Responsable de la formation

Camille Baulant

Directrice du master IESC, docteur en Sciences économiquesCamille Baulant et professeur agrégé, Camille Baulant s’intéresse de près aux PME et aux clusters, structures reliant sur un territoire donné différents acteurs : PME, collectivités territoriales, centres de recherche, centres de formation,etc. pour augmenter leur efficacité économique.

Camille Baulant a présenté le 14 décembre 2014 lors d’un colloque de l’AFEE (Association For Evolutionary Economics) son travail sur le rôle des réseaux pour aider les entreprises et les pays à inventer de nouvelles stratégies adaptées à l’économie de la connaissance : C Baulant 14 B December 2014

Les objectifs prioritaires de la rentrée 2014-2015 du master IESC

Le Master IESC a fait le lundi 08 septembre 2014 sa dixième rentrée et, pour la deuxième année, la formation propose une formation en alternance (par contrats de professionnalisation) visant à rapprocher les étudiants du monde du travail pour faciliter leur insertion professionnelle dans un contexte difficile pour les jeunes.

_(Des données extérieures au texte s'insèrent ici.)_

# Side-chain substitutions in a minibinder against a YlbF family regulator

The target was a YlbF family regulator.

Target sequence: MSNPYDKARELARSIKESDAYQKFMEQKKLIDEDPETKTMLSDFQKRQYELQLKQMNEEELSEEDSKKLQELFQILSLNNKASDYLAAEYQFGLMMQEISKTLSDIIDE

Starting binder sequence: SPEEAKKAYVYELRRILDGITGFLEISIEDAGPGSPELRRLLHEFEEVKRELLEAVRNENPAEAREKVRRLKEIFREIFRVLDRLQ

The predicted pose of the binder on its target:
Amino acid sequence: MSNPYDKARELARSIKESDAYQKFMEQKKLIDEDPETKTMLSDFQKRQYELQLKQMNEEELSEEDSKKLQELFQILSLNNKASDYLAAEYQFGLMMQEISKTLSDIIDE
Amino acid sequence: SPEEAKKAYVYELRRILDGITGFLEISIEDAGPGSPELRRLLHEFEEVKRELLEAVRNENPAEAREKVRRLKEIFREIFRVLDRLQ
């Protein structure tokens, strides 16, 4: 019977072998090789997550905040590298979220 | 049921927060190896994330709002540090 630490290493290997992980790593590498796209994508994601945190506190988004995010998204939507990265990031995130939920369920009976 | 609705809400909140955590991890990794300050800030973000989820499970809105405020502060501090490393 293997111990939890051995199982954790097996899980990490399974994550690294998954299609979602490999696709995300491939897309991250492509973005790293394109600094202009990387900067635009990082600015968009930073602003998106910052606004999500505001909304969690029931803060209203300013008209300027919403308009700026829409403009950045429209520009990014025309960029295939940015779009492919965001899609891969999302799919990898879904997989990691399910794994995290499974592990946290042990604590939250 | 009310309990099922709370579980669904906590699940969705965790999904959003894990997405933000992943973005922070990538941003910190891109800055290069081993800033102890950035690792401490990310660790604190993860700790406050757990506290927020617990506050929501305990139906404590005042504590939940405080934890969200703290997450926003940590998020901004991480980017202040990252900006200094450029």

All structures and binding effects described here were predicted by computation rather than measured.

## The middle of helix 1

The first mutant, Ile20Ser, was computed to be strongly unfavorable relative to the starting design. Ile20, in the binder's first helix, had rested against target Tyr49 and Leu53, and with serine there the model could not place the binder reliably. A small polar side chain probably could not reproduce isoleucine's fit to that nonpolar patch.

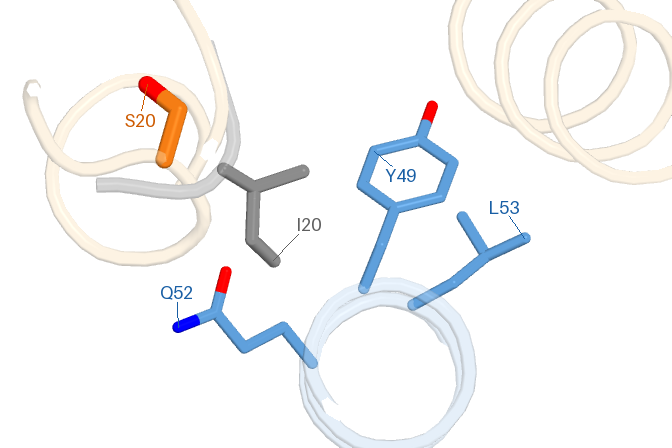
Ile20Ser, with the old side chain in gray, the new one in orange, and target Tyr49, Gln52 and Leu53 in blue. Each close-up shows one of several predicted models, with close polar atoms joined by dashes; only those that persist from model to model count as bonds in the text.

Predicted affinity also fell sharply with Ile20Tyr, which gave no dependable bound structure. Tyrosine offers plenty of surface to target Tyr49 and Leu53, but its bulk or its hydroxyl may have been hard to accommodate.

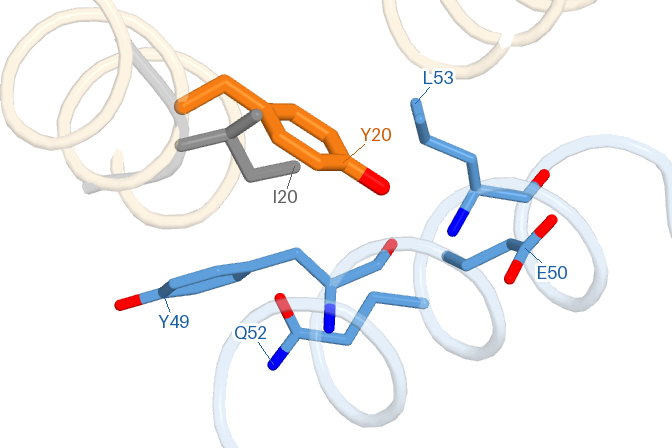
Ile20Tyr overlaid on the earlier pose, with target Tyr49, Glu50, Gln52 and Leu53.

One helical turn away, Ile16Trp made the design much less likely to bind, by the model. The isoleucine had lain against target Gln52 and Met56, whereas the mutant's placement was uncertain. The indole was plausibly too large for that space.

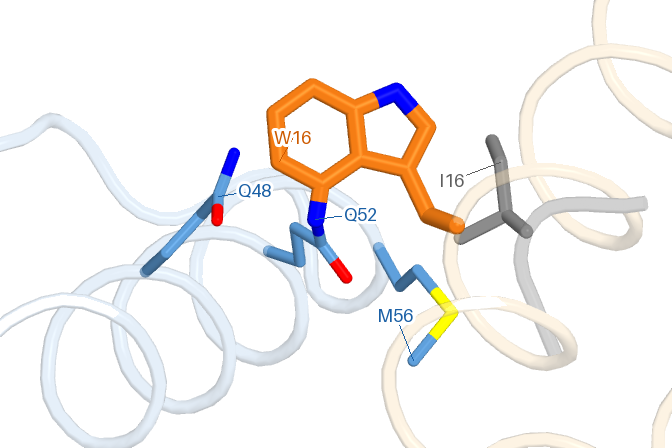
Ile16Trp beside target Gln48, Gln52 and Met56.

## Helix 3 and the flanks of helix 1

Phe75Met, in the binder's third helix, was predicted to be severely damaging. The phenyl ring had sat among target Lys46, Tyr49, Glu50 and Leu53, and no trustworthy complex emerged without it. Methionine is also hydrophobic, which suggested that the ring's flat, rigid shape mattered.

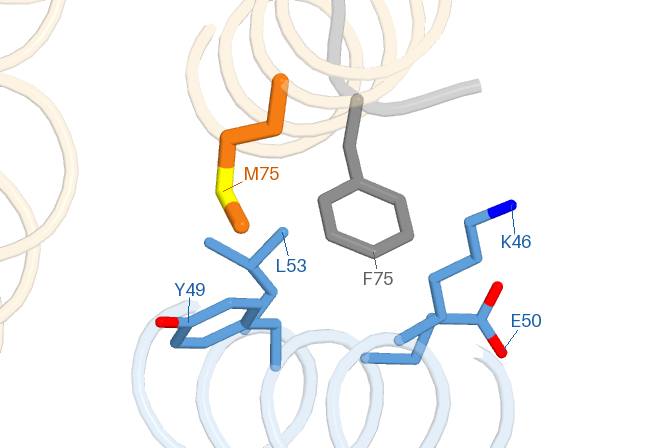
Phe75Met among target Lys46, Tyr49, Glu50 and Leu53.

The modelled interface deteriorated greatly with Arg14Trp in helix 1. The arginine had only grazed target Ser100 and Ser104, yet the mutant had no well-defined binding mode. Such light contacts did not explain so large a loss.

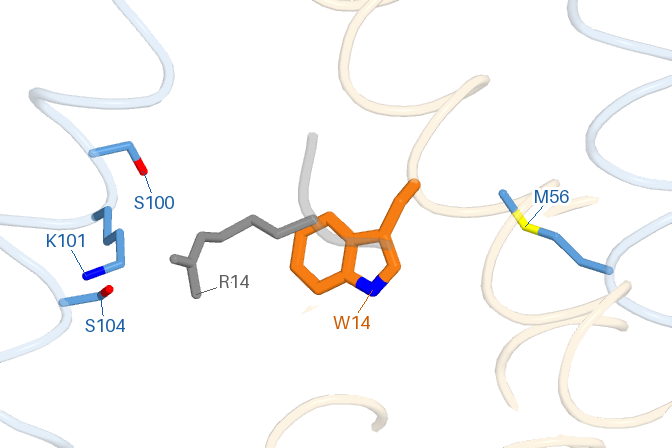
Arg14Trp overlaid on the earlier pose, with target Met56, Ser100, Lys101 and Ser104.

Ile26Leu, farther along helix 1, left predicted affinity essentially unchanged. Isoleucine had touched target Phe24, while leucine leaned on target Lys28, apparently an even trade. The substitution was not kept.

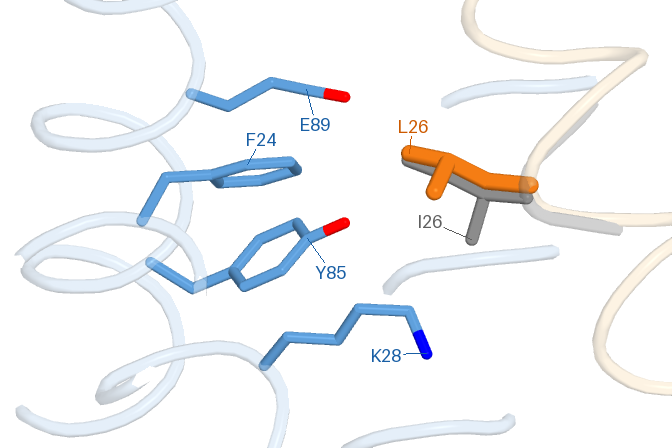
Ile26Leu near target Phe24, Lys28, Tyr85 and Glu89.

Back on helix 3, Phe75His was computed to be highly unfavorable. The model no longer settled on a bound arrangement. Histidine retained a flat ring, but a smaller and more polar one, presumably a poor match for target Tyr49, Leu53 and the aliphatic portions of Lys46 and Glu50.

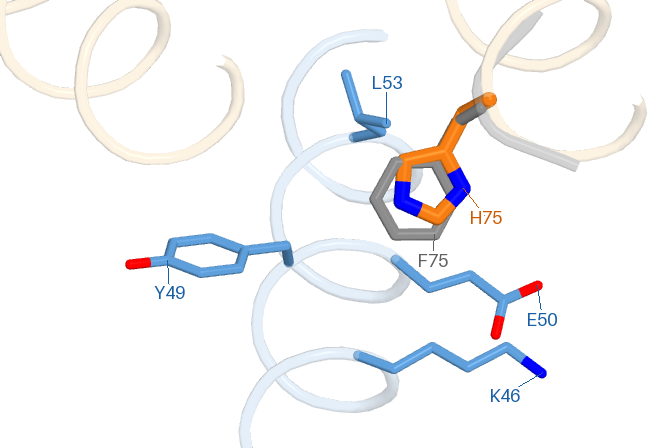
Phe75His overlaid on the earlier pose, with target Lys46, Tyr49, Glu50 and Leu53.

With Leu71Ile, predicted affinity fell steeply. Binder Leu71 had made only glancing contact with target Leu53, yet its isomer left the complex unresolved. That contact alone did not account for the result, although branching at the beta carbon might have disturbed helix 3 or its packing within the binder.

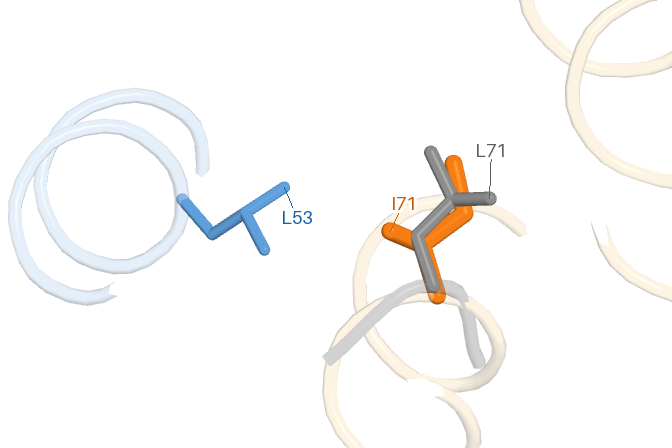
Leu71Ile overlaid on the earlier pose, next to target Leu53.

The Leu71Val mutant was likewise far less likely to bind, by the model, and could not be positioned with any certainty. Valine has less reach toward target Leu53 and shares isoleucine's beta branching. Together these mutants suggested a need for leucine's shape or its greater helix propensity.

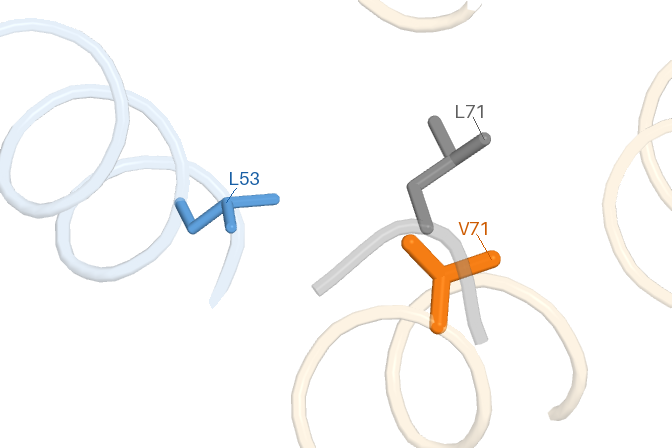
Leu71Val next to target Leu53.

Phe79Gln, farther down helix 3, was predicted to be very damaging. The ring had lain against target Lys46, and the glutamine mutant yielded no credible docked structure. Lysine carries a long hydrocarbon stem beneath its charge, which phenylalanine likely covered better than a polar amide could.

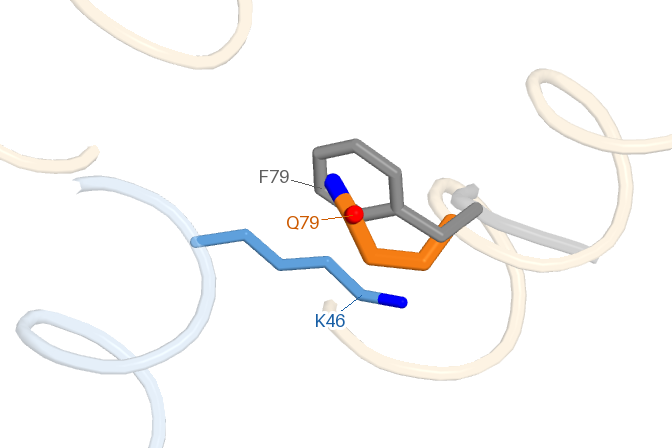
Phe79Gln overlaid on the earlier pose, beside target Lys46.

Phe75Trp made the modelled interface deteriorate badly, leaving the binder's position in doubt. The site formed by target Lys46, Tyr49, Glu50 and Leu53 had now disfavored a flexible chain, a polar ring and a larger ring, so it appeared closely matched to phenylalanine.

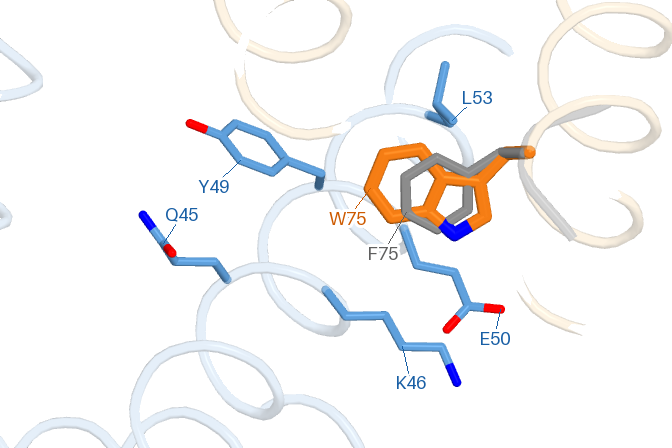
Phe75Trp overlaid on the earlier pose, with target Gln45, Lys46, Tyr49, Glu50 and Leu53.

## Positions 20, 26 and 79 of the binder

La priorité cette année sera ainsi l’insertion et l’emploi de nos étudiants ainsi que la mise en œuvre du traitement et de l’utilisation de l’information comme un «mode d’action» concret utilisant à bon escient les réseaux, leur pouvoir d’influence ainsi que les échanges de savoir-faire qui s’y pratiquent.

– Dans cette optique, l’équipe du master IESC s’est renouvelée cette, tant au niveau des thématiques étudiées (quatre nouveaux cours en « e-réputation » et « stratégie du marketing », « Creativity and Knowledge Economy » et « gestion des risques ») qu’aux niveaux des intervenants professionnels (4 nouveaux intervenants cette année).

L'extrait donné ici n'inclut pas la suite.